_Data section_
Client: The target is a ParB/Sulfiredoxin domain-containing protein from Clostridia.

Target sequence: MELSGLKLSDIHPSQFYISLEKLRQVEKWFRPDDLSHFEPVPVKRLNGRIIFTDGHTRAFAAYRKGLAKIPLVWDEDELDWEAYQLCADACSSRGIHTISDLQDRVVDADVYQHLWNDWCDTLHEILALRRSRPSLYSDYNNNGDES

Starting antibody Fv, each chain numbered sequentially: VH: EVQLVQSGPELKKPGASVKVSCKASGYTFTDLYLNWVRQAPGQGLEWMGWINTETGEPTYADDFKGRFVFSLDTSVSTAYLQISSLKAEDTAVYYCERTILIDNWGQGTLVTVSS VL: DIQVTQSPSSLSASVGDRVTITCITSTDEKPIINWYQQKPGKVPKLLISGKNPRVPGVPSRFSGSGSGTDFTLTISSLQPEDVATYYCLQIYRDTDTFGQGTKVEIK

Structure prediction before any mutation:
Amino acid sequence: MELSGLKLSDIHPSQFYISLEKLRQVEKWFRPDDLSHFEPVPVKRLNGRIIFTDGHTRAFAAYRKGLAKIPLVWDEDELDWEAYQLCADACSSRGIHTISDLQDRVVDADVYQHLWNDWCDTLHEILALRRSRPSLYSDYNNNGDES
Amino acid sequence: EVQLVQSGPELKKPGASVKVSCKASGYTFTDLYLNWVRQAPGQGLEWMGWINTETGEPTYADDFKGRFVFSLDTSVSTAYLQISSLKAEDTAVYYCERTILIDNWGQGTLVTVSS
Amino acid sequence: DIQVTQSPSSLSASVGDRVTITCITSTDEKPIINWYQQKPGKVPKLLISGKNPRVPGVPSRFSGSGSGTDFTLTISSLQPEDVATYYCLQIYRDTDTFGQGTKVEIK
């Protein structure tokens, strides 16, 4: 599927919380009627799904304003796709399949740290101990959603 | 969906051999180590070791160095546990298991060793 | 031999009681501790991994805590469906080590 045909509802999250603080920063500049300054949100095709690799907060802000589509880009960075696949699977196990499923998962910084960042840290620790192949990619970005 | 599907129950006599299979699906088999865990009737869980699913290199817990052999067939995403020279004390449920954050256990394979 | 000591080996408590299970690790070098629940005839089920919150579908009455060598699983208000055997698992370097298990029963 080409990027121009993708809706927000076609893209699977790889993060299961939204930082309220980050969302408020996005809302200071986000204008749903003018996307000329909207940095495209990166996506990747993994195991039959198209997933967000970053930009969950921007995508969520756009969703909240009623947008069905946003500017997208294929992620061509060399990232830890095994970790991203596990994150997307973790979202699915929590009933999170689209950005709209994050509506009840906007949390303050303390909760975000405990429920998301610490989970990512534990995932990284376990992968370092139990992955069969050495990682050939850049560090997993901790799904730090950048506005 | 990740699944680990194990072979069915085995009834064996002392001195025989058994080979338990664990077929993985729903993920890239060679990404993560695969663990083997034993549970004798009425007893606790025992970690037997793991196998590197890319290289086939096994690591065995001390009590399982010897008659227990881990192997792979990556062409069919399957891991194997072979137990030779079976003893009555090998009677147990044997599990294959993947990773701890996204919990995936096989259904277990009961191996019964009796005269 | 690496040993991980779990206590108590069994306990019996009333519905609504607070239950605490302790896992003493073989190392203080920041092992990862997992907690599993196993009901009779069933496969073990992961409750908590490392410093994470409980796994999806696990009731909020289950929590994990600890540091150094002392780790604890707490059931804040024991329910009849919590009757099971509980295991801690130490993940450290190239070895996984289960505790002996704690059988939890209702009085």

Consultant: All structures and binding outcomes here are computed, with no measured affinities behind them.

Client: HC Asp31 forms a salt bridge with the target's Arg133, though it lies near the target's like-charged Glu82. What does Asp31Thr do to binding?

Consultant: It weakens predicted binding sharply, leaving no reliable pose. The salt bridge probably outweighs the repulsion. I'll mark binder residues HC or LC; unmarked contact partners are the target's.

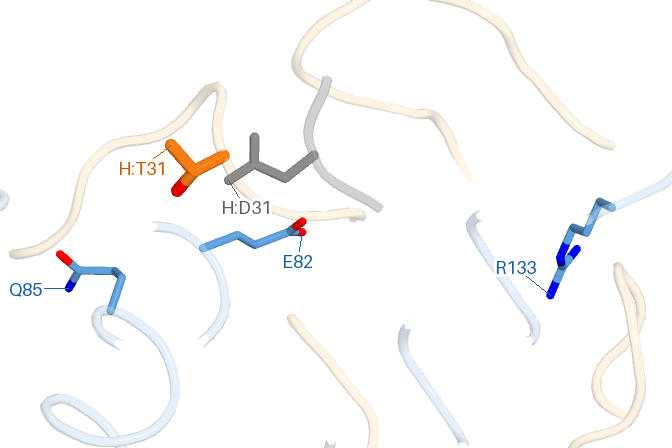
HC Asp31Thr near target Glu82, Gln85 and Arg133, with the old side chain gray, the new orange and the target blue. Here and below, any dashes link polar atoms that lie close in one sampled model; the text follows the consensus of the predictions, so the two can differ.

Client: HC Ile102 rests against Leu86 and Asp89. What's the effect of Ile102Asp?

_Task description_
All lines between the one that contains "Consultant: All structures" and the end of the records above, both included, are to be returned exactly as they stand, except for pictures, which are omitted.

_Answer space_
Consultant: All structures and binding outcomes here are computed, with no measured affinities behind them.

Client: HC Asp31 forms a salt bridge with the target's Arg133, though it lies near the target's like-charged Glu82. What does Asp31Thr do to binding?

Consultant: It weakens predicted binding sharply, leaving no reliable pose. The salt bridge probably outweighs the repulsion. I'll mark binder residues HC or LC; unmarked contact partners are the target's.

HC Asp31Thr near target Glu82, Gln85 and Arg133, with the old side chain gray, the new orange and the target blue. Here and below, any dashes link polar atoms that lie close in one sampled model; the text follows the consensus of the predictions, so the two can differ.

Client: HC Ile102 rests against Leu86 and Asp89. What's the effect of Ile102Asp?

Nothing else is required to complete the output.